第19章 我為什麽要救你 能解決的,都不叫麻煩……

第19章 我為什麽要救你 能解決的,都不叫麻煩……

什麽叫得之可得天下?

這個時節,中州會出現一個命師,天意所歸?那這個人能不能……是我?

羅莫心跳加速,但很快,笑容逐漸消失。

偈言說的是及冠之年,二十歲左右,肯定不可能是他。

那也不能是祝卿安!

他瞬間警惕,難道真的……不不不可能,怎麽可能有這麽精準的偈言,他也沒覺得祝卿安有多厲害,這個人是誰都不能是祝卿安!
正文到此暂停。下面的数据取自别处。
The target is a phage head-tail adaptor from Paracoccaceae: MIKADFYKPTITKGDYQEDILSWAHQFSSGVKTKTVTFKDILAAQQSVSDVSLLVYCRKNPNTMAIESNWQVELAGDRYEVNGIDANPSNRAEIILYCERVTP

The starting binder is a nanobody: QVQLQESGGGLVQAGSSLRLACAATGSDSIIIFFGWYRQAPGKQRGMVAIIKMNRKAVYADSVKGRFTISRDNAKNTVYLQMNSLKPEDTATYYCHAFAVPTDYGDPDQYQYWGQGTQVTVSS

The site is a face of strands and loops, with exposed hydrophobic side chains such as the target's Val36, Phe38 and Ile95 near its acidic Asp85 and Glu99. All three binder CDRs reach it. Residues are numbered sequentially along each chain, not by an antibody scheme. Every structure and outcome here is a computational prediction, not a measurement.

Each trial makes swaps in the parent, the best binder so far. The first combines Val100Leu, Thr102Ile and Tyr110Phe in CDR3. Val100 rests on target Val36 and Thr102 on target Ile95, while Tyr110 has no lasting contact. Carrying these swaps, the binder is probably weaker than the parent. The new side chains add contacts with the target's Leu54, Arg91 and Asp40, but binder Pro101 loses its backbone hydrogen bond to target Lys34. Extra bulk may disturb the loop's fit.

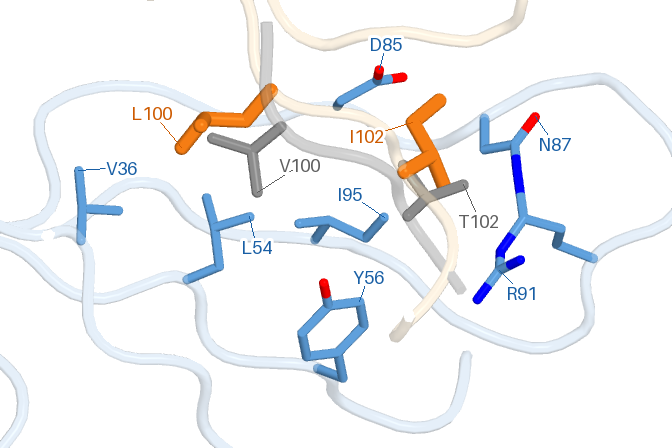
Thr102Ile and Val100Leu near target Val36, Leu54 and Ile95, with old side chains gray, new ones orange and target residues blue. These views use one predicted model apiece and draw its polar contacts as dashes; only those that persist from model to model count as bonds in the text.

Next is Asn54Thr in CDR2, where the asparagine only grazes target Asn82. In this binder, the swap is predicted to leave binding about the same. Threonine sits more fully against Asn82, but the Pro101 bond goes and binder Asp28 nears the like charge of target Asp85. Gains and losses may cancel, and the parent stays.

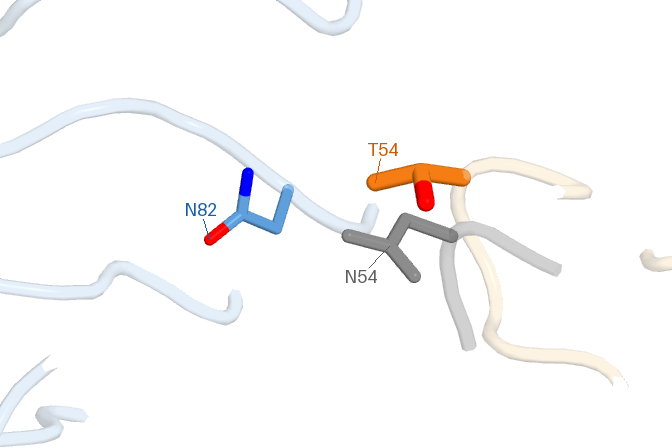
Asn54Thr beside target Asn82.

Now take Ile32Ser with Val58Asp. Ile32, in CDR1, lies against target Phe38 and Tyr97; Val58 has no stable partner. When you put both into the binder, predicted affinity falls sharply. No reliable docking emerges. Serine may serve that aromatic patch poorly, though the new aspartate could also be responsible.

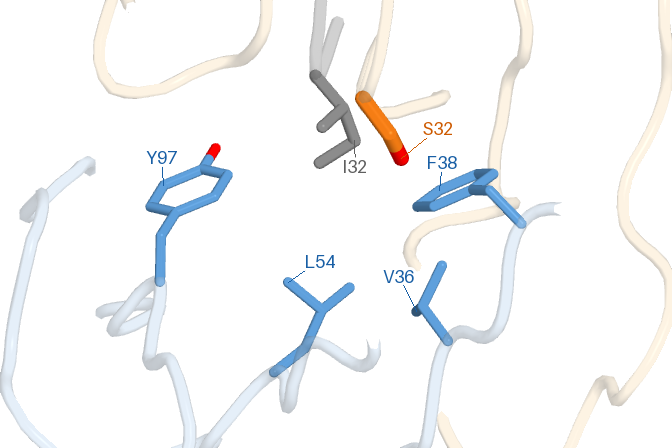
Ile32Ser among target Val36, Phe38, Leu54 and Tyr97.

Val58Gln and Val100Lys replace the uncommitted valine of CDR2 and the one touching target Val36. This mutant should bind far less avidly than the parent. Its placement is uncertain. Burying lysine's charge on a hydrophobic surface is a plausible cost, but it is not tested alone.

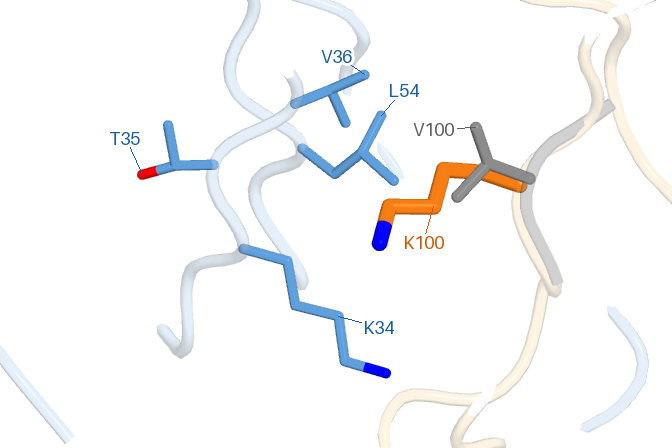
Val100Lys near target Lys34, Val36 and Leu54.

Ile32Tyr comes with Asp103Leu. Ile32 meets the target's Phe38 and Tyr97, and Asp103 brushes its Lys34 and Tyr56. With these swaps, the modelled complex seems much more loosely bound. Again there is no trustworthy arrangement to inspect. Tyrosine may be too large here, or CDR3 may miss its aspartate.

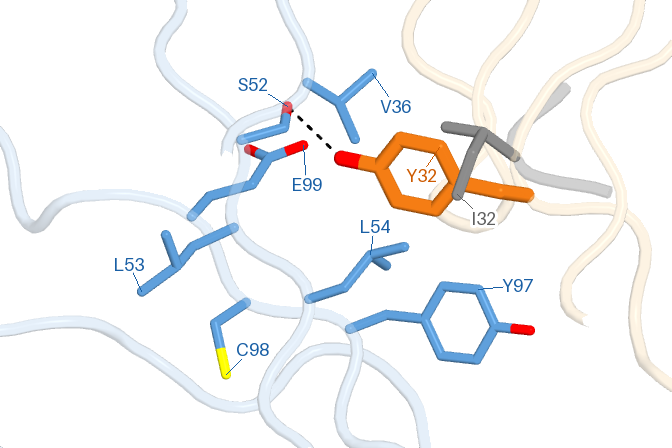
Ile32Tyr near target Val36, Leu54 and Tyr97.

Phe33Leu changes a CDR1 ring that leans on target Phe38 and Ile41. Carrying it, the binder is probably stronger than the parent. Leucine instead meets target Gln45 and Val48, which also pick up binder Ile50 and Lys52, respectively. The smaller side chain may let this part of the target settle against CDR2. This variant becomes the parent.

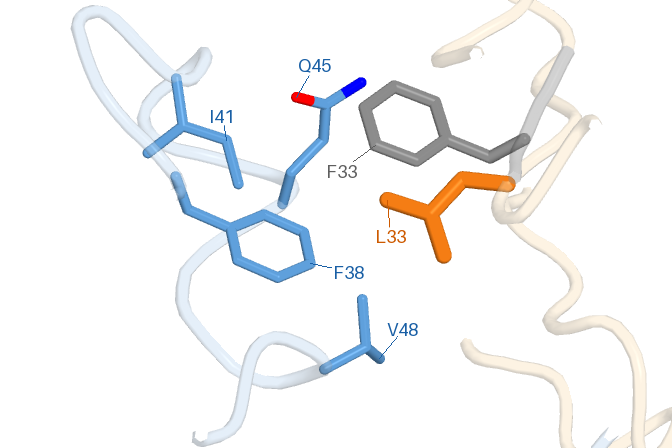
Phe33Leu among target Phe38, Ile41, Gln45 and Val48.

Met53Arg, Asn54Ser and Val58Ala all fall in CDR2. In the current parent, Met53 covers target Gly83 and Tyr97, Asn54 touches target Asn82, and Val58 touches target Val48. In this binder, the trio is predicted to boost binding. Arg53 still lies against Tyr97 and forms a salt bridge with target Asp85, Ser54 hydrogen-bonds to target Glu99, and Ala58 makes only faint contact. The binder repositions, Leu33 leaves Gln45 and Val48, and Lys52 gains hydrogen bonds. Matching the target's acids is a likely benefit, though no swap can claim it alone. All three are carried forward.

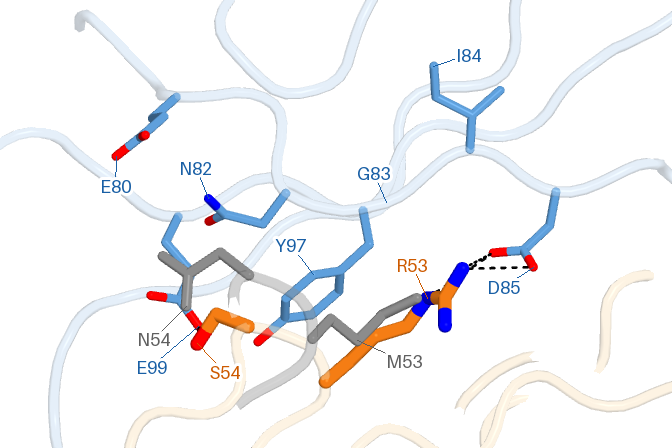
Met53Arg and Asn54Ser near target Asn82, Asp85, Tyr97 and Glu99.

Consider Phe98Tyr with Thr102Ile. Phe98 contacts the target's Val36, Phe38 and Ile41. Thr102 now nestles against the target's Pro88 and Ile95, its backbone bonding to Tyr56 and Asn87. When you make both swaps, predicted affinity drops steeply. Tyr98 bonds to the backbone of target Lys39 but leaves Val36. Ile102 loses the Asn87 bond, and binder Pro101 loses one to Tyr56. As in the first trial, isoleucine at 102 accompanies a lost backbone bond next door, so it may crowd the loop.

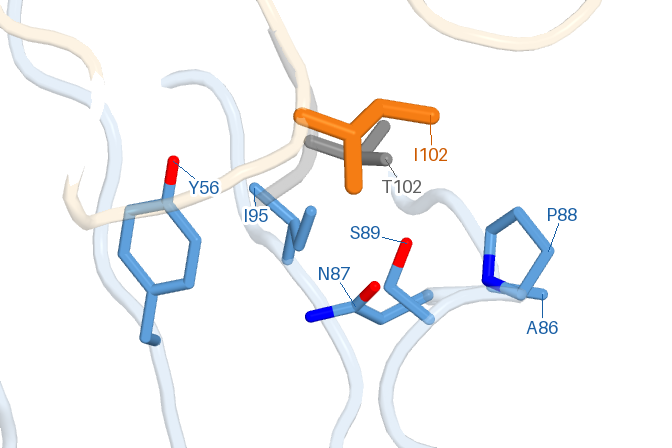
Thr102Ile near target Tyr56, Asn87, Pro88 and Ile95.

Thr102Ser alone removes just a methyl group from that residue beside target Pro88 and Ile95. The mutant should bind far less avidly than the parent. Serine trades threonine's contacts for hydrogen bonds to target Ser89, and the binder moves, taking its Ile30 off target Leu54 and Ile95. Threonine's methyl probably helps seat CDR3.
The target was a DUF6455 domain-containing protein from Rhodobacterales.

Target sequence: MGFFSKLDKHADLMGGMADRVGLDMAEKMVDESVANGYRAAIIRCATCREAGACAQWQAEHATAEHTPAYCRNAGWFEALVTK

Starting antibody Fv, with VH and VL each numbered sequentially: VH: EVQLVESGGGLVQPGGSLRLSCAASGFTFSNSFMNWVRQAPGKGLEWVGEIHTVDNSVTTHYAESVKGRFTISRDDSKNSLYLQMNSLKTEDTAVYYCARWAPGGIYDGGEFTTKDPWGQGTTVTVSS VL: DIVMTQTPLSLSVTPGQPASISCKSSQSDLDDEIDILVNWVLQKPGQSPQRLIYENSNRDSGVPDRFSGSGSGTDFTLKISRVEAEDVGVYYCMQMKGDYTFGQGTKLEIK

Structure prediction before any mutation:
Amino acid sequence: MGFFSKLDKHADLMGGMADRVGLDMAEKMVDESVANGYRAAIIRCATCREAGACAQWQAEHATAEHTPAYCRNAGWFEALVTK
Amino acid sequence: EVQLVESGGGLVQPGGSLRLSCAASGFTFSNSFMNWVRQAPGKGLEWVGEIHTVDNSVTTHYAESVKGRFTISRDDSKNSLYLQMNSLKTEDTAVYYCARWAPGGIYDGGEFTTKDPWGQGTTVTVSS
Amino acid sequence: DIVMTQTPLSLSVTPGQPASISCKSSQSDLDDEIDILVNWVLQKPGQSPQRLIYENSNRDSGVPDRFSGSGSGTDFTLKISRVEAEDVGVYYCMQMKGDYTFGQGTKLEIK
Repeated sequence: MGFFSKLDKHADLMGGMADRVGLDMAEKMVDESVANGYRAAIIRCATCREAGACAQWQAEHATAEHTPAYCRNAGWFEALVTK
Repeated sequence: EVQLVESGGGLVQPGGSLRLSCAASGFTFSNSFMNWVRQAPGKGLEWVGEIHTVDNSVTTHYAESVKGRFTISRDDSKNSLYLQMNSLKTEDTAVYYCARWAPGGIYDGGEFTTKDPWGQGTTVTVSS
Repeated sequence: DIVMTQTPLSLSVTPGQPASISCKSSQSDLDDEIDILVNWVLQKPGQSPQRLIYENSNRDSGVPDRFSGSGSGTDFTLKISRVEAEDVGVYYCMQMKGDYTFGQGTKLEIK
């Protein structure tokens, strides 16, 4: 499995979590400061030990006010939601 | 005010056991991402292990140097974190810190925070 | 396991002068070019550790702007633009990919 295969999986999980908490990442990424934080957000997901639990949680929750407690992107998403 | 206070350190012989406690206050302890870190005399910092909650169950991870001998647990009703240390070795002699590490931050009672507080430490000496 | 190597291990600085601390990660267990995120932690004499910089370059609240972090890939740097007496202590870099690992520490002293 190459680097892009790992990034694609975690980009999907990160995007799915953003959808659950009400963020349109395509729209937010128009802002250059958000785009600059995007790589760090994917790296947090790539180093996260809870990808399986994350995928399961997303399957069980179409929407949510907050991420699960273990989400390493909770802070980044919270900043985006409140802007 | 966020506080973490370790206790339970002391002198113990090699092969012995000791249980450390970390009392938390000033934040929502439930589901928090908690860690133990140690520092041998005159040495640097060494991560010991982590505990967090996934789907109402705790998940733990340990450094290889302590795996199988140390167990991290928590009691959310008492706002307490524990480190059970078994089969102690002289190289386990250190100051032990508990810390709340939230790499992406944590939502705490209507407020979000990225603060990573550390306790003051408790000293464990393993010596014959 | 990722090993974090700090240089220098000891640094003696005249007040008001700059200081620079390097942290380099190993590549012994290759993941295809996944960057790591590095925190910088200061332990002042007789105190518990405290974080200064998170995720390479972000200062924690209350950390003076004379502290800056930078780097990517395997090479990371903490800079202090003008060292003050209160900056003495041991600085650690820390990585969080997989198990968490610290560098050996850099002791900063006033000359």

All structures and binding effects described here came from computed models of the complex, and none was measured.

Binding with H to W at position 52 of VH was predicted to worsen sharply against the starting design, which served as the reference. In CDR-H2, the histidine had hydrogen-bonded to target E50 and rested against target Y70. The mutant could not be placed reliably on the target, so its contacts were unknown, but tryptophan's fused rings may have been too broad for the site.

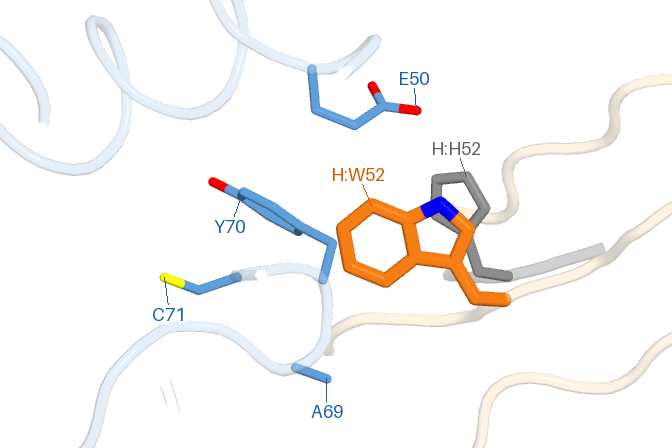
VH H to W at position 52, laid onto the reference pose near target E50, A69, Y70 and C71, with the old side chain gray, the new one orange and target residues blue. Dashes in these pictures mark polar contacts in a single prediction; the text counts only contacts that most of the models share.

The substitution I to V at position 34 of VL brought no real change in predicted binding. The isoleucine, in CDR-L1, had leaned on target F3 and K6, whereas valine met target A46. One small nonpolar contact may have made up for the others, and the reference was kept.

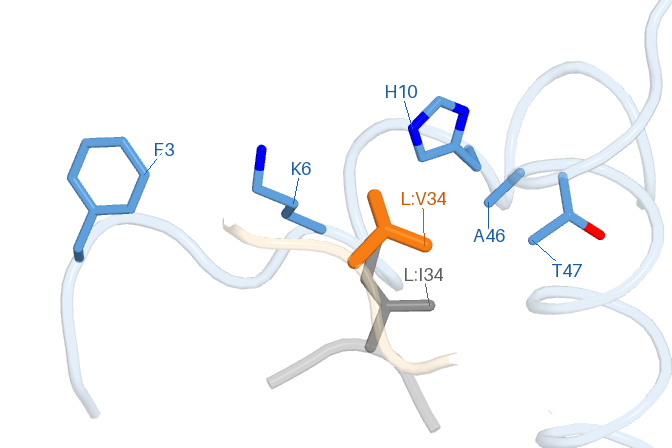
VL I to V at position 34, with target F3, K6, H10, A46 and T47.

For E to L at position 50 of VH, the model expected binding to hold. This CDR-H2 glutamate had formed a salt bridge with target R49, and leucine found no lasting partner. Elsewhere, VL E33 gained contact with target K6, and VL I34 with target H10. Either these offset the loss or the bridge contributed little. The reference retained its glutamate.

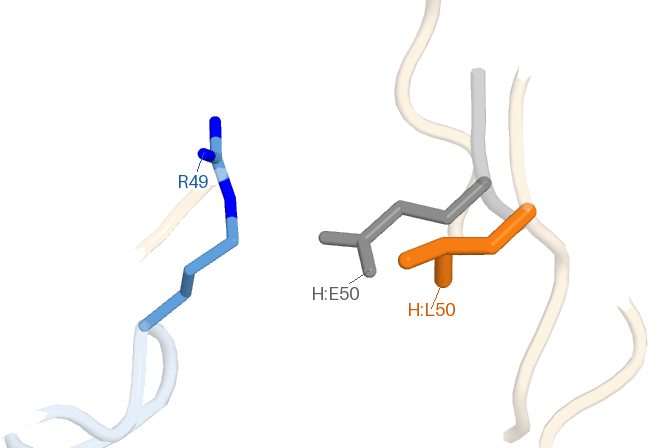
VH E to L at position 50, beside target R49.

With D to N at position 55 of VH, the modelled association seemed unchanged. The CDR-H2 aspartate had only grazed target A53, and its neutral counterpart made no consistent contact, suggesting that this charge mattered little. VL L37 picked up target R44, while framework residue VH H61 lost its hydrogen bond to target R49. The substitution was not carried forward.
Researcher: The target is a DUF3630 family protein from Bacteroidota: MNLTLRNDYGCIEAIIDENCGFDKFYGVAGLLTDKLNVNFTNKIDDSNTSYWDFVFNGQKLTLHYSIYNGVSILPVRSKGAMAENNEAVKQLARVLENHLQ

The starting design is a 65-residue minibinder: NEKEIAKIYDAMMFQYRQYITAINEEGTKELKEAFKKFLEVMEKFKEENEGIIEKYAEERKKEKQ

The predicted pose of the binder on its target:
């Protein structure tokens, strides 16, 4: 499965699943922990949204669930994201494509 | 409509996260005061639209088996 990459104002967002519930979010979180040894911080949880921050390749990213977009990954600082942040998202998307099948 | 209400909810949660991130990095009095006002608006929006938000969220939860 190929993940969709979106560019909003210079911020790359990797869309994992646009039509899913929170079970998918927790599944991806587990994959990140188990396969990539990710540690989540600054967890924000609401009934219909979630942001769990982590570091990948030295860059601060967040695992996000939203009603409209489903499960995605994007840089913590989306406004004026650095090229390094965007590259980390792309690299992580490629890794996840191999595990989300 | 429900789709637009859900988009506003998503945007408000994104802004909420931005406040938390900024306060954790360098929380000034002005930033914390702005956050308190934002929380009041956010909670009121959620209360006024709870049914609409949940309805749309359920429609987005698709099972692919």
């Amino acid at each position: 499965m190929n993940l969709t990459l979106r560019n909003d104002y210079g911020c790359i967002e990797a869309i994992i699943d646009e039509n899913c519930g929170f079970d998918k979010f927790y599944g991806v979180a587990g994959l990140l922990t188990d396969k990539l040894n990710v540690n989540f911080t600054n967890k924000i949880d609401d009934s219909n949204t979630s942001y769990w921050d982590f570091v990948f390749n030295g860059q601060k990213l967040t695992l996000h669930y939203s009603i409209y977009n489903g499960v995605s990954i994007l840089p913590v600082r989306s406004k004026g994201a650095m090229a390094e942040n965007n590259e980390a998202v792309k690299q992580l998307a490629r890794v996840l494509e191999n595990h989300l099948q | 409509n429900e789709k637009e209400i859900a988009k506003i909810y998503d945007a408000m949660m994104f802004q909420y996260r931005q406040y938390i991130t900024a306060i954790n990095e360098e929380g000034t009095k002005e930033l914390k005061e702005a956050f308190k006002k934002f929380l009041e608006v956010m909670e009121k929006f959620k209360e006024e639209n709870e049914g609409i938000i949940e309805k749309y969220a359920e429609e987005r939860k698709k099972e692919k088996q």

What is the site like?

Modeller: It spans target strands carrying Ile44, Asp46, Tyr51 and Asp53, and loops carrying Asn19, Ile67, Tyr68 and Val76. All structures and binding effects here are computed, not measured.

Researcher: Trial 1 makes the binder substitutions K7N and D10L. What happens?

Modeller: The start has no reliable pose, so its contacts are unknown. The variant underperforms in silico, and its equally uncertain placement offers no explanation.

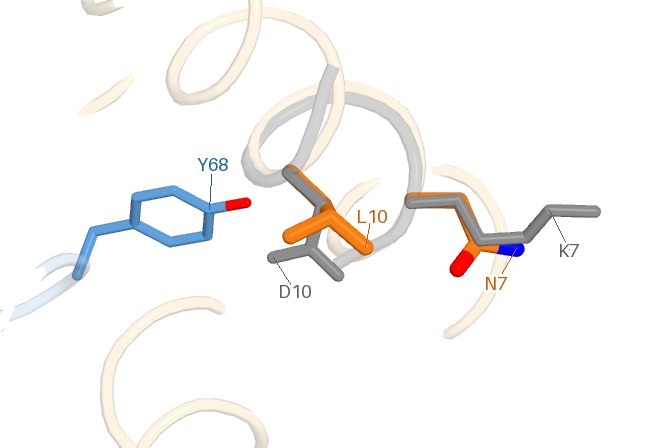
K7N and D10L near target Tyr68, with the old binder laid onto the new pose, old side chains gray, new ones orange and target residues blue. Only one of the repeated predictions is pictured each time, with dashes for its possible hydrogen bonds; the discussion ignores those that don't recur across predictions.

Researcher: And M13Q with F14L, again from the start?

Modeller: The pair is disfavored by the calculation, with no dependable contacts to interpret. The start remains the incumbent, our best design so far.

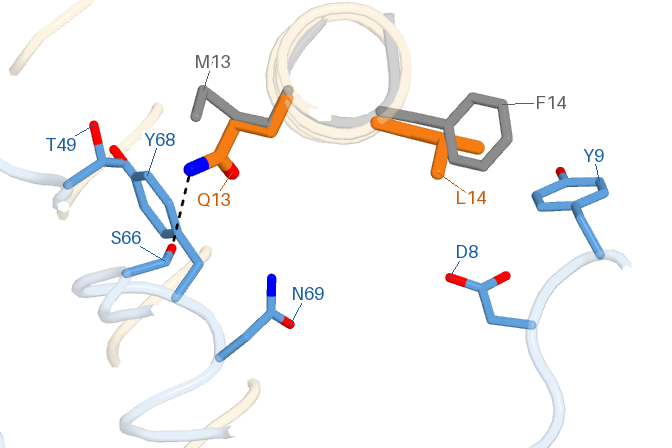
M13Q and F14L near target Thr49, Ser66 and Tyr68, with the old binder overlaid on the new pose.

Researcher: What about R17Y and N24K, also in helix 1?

他開始動小心思,左右引領流言的方向,堅決阻止更多人知道祝卿安,并極盡抹黑之能,反正祝卿安自己,也沒明确表露過是命師不是?

南朝特遣團這裏,他并不擔心,這群人本來就信他,一群廢物,他能從這裏套到消息,就能左右這個消息走向,話術都不用怎麽想。

中州侯這裏,多少顧及名聲,特遣團擄來的人,清查後放了大部分,小部分未查完的,也給予正常吃喝待遇,作為這些人裏的人,想搞點小動作也很方便。

若中州侯真的被蠱惑,認為祝卿安就是這個人,得了便宜,肯定也不會往外說,告訴別人來搶,祝卿安自己又憊懶,從頭至尾沒有把名聲打出去的想法,他操作點事,豈不是手到擒來?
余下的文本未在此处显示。